____ DATA TO PROCESS

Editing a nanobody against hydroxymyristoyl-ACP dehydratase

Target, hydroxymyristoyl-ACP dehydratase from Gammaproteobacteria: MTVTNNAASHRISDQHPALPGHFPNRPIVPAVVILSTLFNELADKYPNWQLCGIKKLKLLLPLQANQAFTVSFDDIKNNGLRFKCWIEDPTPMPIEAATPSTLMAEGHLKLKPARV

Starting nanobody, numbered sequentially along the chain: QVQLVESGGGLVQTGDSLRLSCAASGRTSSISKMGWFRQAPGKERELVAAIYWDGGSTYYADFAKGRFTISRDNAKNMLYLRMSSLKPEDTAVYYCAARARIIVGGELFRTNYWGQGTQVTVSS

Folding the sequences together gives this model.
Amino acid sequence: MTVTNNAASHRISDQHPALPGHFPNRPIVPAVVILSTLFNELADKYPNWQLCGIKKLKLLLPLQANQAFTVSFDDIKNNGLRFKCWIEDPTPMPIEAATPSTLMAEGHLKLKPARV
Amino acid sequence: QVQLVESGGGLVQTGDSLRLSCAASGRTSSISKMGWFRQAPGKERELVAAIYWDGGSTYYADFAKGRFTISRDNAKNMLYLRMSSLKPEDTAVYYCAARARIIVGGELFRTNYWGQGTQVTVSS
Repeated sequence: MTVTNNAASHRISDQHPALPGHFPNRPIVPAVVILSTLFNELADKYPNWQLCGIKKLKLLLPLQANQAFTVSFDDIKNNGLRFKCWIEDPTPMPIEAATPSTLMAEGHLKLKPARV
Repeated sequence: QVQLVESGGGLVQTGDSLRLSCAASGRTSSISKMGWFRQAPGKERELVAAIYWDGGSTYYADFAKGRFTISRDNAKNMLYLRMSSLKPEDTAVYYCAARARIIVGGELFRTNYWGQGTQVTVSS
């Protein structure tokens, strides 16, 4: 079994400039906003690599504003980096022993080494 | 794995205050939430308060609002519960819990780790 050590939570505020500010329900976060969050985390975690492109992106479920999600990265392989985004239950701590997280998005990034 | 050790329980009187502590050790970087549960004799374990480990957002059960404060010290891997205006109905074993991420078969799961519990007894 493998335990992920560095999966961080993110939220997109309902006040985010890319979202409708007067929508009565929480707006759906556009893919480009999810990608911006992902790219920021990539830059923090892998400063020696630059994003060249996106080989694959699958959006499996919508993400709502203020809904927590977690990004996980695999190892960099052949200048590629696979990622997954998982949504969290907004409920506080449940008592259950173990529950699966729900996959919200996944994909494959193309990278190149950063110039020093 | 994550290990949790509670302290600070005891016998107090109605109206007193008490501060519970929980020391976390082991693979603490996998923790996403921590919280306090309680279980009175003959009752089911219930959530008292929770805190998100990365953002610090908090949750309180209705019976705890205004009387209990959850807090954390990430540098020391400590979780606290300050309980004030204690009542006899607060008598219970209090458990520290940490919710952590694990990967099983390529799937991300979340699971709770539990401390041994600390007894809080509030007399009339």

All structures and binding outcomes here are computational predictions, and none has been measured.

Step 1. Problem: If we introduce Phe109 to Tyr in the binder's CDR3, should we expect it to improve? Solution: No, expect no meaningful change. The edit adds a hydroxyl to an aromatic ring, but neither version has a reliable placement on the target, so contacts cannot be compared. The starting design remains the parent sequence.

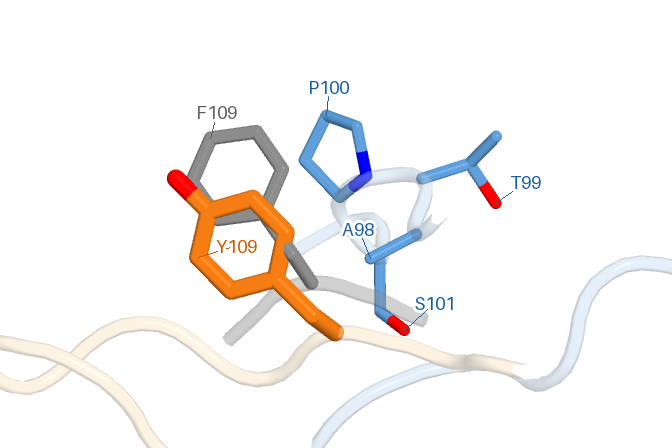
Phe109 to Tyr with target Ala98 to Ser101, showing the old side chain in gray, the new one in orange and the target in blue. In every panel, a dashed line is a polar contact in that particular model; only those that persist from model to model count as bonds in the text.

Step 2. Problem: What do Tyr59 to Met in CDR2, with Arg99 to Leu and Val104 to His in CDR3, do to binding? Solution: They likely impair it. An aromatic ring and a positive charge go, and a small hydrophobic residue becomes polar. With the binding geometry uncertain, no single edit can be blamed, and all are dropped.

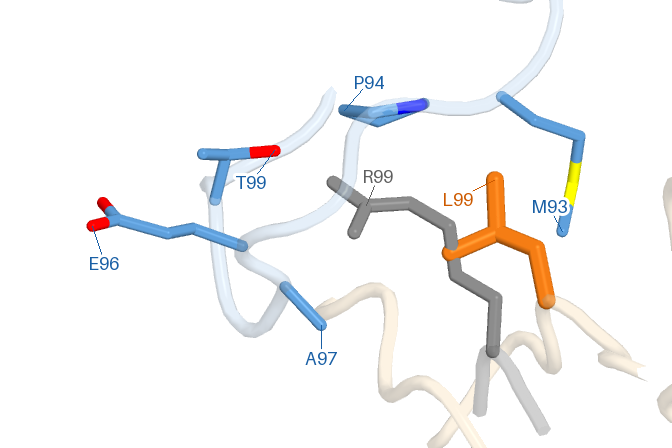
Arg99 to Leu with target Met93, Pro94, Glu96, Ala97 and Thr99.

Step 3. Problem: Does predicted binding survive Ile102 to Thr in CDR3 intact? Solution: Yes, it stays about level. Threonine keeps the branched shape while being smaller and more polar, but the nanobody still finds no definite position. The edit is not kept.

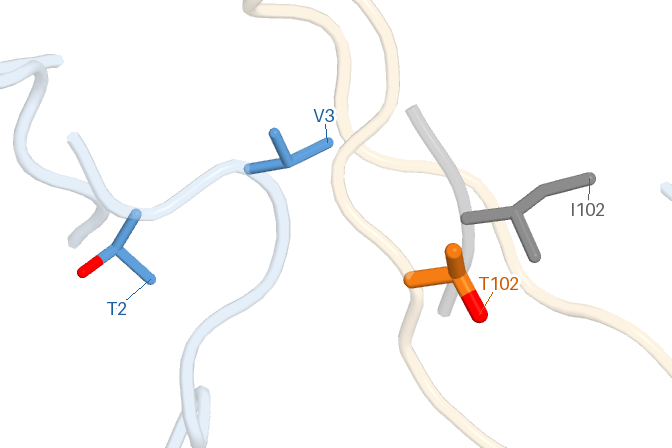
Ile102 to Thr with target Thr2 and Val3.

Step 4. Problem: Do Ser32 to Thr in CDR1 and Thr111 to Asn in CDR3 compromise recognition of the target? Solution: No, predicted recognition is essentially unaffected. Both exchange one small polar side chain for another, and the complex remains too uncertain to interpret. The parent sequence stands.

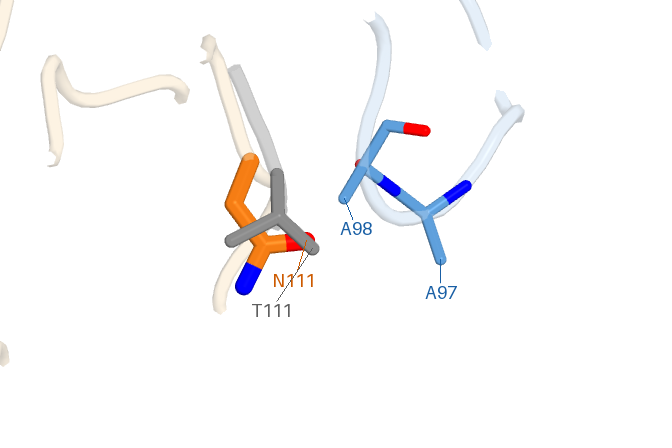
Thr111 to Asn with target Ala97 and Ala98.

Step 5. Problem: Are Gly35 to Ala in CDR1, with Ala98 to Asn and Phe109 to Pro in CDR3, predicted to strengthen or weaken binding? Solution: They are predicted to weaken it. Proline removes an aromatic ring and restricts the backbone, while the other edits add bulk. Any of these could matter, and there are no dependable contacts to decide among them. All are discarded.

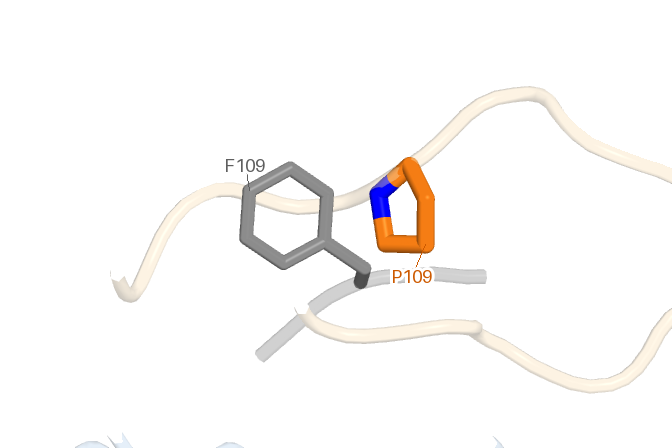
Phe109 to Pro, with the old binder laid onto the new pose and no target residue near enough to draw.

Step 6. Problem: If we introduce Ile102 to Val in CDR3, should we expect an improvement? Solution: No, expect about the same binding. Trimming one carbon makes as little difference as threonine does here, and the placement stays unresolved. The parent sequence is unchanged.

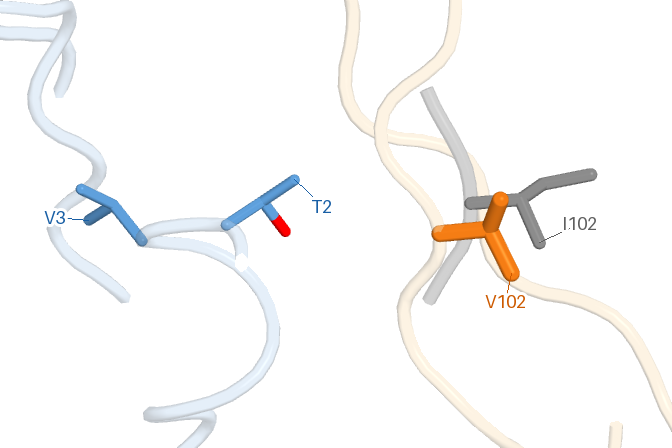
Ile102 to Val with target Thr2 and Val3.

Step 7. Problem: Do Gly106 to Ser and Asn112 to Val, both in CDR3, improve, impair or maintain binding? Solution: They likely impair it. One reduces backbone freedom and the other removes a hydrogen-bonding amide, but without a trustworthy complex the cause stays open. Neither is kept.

________
____ DATA TO PROCESS

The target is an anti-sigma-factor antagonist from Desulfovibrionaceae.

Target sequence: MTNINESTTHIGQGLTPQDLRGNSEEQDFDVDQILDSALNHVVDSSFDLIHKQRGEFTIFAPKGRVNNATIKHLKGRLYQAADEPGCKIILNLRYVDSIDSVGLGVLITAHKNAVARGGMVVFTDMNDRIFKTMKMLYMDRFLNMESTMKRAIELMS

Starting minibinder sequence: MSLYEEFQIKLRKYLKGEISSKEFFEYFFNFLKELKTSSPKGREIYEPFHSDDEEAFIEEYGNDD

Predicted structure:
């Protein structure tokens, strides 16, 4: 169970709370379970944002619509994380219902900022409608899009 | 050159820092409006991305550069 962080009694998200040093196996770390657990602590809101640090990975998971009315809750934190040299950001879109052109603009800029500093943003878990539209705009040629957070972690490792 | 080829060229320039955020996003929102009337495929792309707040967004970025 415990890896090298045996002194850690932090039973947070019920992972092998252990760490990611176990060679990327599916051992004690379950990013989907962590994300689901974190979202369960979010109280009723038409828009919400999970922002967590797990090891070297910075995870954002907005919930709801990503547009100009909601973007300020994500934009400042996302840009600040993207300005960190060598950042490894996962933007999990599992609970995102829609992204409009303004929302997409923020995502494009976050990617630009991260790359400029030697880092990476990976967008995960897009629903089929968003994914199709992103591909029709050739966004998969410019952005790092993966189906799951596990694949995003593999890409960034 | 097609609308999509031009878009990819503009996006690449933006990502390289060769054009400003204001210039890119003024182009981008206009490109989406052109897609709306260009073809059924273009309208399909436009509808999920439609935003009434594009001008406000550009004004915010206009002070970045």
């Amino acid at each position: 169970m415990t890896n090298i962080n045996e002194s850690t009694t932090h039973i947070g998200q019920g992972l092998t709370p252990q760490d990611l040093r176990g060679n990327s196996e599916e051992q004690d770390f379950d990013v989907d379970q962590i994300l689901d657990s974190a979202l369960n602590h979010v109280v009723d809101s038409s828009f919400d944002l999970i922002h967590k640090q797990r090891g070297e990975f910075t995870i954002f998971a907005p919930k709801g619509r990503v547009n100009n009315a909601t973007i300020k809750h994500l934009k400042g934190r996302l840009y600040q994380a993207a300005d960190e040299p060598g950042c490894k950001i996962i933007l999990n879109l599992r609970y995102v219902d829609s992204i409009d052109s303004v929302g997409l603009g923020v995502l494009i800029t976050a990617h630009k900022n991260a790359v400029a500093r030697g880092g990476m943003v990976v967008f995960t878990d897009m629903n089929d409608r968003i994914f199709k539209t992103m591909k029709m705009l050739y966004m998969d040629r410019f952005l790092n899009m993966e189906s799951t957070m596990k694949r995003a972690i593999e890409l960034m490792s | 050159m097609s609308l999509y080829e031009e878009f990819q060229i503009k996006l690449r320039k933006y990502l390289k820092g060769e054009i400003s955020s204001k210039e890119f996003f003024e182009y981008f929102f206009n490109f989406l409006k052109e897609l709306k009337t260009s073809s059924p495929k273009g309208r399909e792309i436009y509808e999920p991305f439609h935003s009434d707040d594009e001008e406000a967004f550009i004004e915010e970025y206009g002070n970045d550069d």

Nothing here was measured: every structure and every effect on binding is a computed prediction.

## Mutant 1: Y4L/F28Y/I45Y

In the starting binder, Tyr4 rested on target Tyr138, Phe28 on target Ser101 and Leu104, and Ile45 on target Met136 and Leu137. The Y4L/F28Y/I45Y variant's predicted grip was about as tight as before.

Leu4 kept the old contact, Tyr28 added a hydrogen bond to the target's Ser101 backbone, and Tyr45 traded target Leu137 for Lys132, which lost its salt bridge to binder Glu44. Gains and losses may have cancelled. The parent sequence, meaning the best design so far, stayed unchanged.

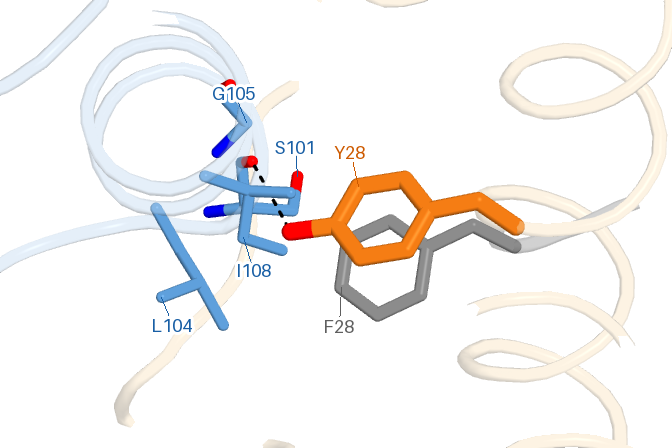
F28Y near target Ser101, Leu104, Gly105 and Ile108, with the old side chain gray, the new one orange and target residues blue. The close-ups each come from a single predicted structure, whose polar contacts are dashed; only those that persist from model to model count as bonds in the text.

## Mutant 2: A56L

________

▶ ABOUT THIS TASK:
Set the pictures aside and transcribe exactly the stretch of lines above, beginning with the one holding "Step 4. Problem: Do" and ending with the one holding "Phe109 to Pro, with".

▶ OUTPUT:
Step 4. Problem: Do Ser32 to Thr in CDR1 and Thr111 to Asn in CDR3 compromise recognition of the target? Solution: No, predicted recognition is essentially unaffected. Both exchange one small polar side chain for another, and the complex remains too uncertain to interpret. The parent sequence stands.

Thr111 to Asn with target Ala97 and Ala98.

Step 5. Problem: Are Gly35 to Ala in CDR1, with Ala98 to Asn and Phe109 to Pro in CDR3, predicted to strengthen or weaken binding? Solution: They are predicted to weaken it. Proline removes an aromatic ring and restricts the backbone, while the other edits add bulk. Any of these could matter, and there are no dependable contacts to decide among them. All are discarded.

Phe109 to Pro, with the old binder laid onto the new pose and no target residue near enough to draw.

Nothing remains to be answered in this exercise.